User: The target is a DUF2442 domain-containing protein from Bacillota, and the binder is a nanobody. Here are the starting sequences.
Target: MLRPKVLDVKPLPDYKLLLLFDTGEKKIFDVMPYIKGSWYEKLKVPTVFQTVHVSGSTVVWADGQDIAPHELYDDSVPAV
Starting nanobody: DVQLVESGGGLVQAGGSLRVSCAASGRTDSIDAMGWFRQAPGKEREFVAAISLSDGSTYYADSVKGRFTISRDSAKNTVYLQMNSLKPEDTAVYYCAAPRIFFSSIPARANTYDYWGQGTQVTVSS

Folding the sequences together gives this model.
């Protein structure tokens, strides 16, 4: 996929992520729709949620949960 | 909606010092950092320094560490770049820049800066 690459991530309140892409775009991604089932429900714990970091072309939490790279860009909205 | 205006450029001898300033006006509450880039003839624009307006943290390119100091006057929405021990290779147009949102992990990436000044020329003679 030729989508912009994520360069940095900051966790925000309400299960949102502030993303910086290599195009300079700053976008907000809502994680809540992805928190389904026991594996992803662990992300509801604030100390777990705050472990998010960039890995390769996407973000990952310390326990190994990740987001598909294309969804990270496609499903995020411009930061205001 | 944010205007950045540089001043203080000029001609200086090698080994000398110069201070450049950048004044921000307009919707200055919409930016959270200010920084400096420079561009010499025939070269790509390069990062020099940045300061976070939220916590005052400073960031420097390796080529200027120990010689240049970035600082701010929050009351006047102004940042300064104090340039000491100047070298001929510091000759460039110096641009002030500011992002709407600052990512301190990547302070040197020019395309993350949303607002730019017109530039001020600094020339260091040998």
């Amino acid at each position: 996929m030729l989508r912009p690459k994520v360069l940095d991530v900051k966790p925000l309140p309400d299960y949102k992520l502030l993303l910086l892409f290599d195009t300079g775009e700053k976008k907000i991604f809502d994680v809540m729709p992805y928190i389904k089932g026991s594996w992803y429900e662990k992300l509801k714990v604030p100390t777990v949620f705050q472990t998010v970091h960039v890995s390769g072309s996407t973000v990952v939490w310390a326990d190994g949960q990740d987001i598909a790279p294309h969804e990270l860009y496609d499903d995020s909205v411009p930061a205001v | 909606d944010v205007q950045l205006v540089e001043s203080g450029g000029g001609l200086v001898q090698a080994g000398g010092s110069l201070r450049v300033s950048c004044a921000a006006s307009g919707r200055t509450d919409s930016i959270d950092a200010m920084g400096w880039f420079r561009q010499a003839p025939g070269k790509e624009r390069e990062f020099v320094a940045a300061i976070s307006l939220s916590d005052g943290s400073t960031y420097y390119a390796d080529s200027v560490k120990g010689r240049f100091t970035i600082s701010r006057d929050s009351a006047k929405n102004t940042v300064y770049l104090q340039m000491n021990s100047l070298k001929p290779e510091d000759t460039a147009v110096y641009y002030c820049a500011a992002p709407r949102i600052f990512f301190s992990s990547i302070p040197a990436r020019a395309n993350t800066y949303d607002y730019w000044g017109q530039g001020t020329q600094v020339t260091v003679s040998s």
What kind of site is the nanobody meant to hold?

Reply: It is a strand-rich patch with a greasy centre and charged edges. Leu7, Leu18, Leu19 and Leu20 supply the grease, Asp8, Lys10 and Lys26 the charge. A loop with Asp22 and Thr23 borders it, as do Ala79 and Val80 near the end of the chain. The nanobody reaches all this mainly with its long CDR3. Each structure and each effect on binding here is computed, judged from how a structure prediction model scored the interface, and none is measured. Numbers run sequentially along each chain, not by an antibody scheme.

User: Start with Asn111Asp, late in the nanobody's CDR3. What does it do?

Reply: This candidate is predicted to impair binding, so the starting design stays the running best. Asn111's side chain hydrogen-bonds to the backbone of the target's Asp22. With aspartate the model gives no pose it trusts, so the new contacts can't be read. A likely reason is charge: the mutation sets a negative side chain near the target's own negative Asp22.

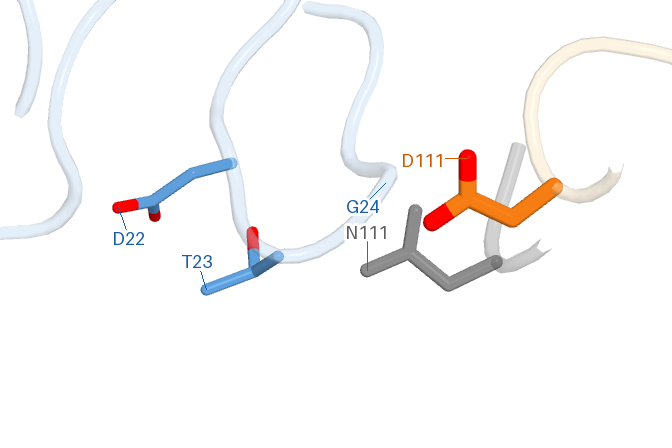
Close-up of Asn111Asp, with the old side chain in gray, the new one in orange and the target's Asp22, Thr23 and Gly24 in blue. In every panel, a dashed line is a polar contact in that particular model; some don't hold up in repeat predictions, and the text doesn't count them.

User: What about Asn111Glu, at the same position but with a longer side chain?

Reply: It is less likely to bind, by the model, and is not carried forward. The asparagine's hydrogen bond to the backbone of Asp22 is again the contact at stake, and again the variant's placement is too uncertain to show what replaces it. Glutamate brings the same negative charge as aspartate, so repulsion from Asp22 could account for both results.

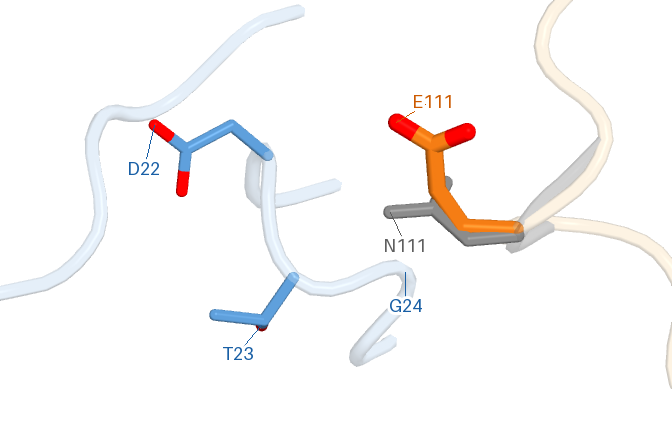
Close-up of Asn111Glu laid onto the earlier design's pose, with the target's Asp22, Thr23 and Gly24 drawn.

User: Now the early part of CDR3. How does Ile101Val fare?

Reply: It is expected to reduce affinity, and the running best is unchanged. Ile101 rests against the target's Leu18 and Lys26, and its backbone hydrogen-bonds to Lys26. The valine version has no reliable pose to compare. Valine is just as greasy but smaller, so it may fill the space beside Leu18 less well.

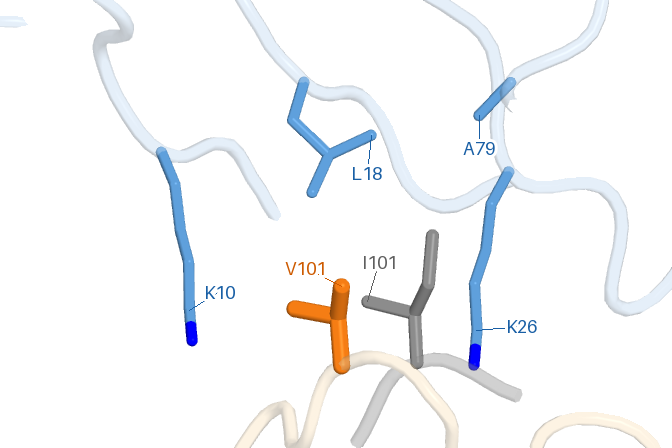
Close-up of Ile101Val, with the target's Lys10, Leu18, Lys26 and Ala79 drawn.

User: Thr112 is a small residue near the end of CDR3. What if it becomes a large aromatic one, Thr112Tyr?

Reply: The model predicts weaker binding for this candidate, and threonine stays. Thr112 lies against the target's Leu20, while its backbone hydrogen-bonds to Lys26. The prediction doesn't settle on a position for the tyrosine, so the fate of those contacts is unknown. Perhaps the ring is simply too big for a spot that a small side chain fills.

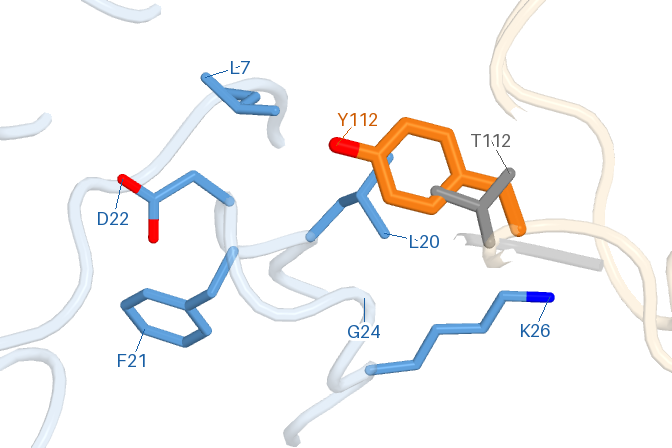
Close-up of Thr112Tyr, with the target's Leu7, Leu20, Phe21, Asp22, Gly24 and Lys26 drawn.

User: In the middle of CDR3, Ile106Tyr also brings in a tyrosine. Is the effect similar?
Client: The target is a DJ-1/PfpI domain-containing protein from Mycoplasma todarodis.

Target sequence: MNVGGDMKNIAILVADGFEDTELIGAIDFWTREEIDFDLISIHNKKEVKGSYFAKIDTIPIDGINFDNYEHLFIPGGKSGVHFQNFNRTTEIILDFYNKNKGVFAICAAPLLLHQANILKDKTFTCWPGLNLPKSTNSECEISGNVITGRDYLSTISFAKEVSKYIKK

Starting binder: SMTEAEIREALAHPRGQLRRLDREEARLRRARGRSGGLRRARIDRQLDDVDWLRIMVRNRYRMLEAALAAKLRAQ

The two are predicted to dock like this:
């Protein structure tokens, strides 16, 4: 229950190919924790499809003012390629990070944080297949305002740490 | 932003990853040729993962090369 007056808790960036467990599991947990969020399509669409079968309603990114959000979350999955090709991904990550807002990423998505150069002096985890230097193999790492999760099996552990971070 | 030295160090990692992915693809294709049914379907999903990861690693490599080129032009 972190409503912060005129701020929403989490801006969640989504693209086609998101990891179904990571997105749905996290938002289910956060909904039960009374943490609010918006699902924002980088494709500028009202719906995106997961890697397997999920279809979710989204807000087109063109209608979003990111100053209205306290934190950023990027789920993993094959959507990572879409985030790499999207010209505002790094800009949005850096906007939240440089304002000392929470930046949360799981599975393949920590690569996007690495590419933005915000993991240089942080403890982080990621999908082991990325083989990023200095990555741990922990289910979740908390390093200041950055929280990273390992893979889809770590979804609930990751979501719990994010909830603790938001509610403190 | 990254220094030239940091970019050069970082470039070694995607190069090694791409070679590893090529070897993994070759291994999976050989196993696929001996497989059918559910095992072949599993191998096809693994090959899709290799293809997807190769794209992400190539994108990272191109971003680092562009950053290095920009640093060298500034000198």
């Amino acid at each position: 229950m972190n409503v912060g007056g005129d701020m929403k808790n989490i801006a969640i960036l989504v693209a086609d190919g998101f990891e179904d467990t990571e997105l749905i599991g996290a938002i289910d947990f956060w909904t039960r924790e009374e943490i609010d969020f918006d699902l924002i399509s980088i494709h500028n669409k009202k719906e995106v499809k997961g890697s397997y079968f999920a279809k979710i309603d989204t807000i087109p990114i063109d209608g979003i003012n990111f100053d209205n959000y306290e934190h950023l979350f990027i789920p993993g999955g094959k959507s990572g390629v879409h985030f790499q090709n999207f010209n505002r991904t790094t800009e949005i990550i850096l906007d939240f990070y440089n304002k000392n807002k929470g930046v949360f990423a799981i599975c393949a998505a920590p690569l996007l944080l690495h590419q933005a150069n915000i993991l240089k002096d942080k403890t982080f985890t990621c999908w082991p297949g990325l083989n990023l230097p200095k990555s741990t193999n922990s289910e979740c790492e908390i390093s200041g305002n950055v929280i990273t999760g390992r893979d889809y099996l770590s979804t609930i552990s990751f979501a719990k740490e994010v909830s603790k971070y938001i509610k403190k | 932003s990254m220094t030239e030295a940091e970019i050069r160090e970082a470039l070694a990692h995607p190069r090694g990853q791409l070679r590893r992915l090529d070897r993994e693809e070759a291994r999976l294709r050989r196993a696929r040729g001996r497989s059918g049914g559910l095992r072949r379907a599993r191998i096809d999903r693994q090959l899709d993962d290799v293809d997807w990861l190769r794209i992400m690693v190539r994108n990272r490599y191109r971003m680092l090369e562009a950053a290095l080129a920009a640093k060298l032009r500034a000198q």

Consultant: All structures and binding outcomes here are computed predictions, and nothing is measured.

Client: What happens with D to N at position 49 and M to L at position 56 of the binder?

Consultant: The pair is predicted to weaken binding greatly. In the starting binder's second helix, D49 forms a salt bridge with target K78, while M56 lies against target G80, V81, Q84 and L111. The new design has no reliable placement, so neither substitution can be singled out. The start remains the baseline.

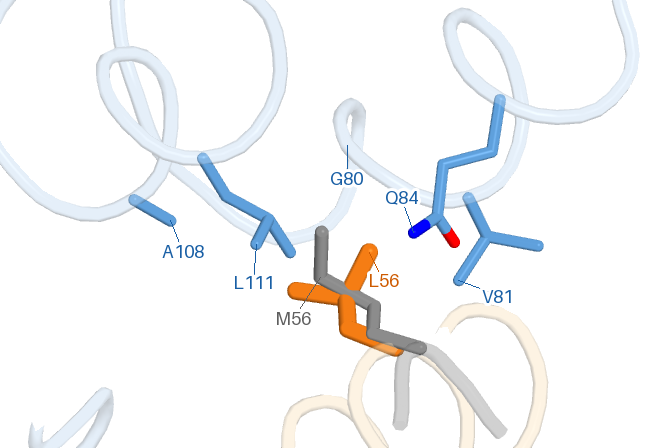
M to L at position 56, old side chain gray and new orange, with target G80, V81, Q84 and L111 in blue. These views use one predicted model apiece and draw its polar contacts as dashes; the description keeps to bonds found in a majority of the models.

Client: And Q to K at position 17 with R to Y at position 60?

Problem description:
Please tally the lines in the data above containing the string "likely", and give the number alone.

Answer to this exercise:
2